Paths for future work

All these barriers suggest a good question for future research: “How do we make it easier for policy practitioners to implement evidence when they know about it, value it, and it is readily applicable to their contexts?”

Linos says that we are still in the early stages of understanding how evidence can inform practice and how this evidence can be successfully translated. “In order for many of the barriers cited here to be addressed, academics, policymakers, and the larger evidence-based policymaking ecosystem may have to shift their behaviors,” she writes.

More interdisciplinary work—and collaborations between researchers and practitioners—may help in designing interventions that will be most valuable to policymakers. So may greater and more thoughtful investment in the people and processes needed to adopt evidence-based policies, as well as improved transparency.

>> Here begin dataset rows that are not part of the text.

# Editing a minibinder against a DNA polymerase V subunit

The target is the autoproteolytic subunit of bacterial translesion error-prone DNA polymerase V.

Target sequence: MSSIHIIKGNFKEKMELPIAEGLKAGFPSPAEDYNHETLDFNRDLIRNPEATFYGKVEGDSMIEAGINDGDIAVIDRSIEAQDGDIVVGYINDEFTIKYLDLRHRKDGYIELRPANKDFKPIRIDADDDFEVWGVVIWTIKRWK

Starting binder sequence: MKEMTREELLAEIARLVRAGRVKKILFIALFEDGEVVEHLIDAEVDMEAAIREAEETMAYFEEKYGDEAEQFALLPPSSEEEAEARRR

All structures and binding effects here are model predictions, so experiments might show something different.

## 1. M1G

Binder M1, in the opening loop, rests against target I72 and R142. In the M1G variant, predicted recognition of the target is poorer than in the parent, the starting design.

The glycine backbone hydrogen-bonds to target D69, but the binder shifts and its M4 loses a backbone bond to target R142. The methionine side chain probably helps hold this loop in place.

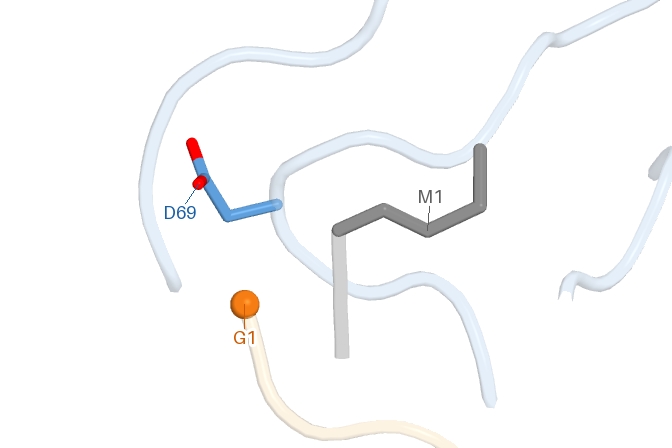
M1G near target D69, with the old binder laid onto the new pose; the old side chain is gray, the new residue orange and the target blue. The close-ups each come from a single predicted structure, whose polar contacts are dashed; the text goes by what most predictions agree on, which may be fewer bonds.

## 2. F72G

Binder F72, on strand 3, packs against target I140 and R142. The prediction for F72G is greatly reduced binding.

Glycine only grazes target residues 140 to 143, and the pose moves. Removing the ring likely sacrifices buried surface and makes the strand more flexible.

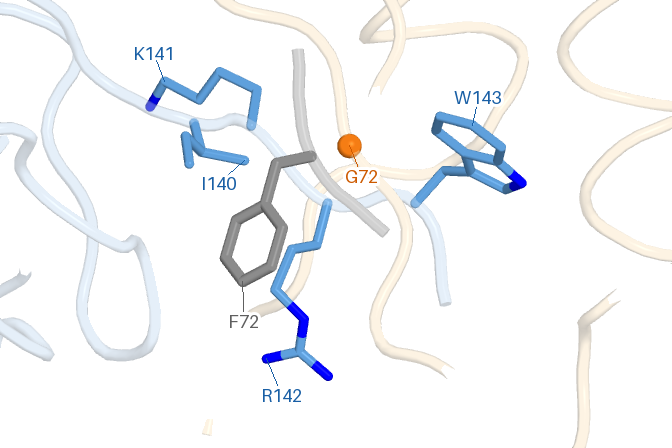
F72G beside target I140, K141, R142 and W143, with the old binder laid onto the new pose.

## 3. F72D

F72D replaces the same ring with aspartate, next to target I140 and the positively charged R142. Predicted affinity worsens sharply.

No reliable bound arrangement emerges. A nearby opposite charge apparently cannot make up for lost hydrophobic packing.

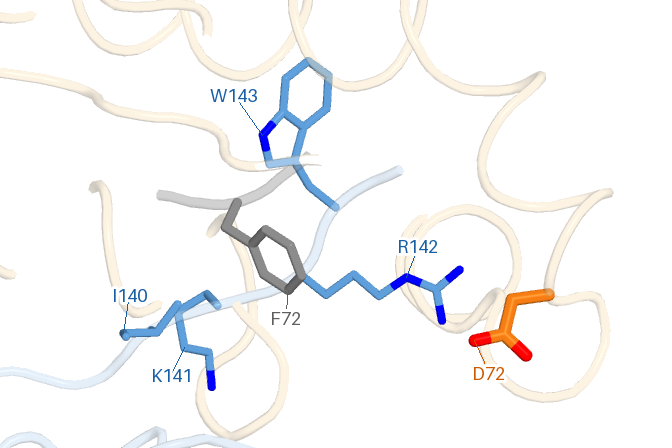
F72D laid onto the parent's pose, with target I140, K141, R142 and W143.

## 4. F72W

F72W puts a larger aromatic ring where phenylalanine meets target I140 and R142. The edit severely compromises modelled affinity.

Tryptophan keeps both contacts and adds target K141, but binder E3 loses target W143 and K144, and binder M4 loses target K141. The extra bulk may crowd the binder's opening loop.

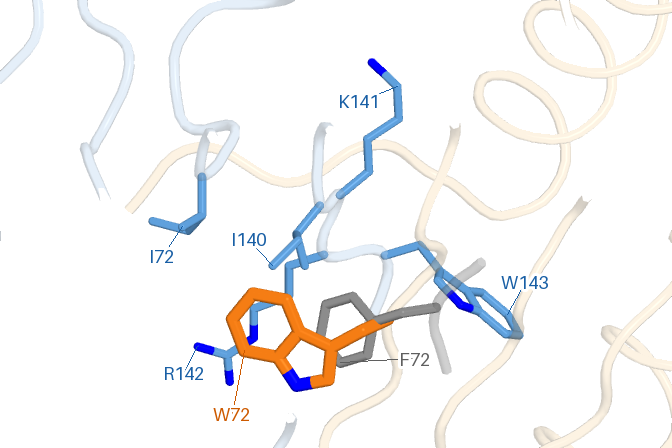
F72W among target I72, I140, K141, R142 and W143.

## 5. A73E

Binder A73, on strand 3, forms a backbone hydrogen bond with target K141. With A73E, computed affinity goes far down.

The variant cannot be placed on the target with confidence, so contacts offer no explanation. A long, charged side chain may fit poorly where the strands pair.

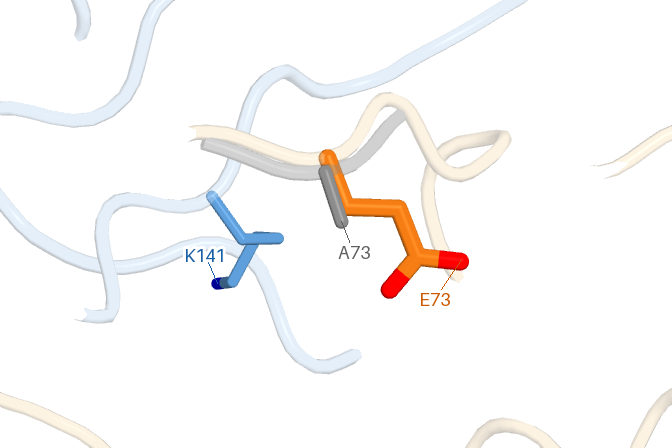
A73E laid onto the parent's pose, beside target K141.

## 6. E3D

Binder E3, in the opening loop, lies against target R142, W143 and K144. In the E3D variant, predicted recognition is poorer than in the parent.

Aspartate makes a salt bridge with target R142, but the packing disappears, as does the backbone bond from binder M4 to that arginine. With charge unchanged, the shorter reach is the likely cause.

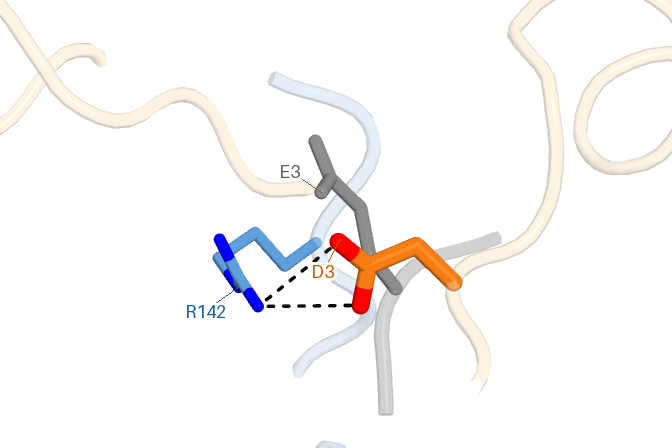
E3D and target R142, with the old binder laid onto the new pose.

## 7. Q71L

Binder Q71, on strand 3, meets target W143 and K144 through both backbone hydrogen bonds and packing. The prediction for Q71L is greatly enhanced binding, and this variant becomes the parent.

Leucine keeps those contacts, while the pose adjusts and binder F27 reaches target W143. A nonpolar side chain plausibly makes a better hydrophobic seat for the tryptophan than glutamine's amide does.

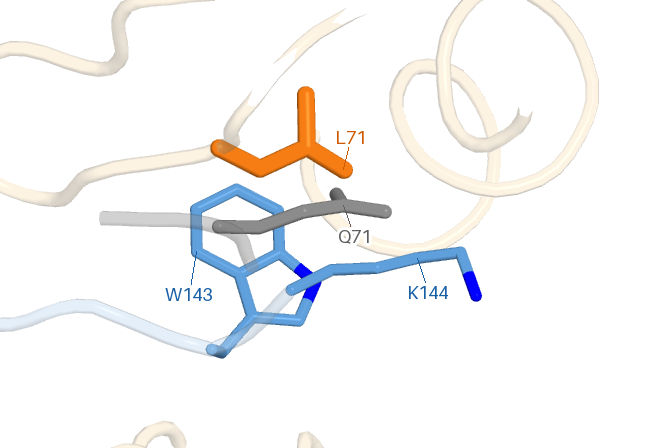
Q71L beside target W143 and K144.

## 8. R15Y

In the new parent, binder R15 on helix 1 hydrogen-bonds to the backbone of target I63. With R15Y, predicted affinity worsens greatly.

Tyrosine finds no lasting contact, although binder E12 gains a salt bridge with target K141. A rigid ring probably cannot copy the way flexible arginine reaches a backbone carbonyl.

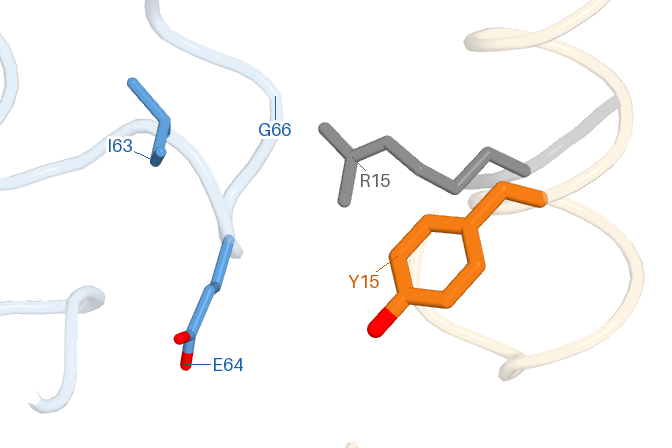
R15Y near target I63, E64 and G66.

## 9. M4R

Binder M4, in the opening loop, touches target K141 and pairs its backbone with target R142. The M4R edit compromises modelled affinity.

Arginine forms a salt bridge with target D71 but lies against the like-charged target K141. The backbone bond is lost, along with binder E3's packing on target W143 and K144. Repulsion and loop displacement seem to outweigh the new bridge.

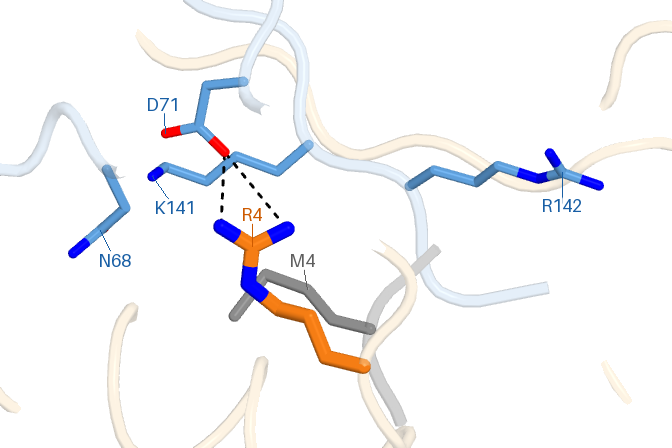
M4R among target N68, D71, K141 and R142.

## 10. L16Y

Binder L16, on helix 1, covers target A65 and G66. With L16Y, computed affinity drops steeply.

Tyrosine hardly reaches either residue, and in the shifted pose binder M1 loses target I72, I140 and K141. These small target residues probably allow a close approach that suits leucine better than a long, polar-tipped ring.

Linos writes that researchers and policymakers should be mindful not only of the outcomes that matter but of the people affected. “Actively expanding who is involved in the production of evidence, both by including more voices in the co-design of interventions and in the selection of outcome metrics, is critical,” she says.

“Ultimately, viewing the process of understanding, translating, and adopting evidence as a series of behavioral pain points allows the research community and the policy community to come together to address a common goal: better policy outcomes through research.”

*Opinions and statements included in the paper are solely those of the individual author(s), and are not necessarily adopted, endorsed, or verified as accurate by the Committee on Future Directions for Applying Behavioral Economics to Policy or the National Academies of Sciences, Engineering, and Medicine.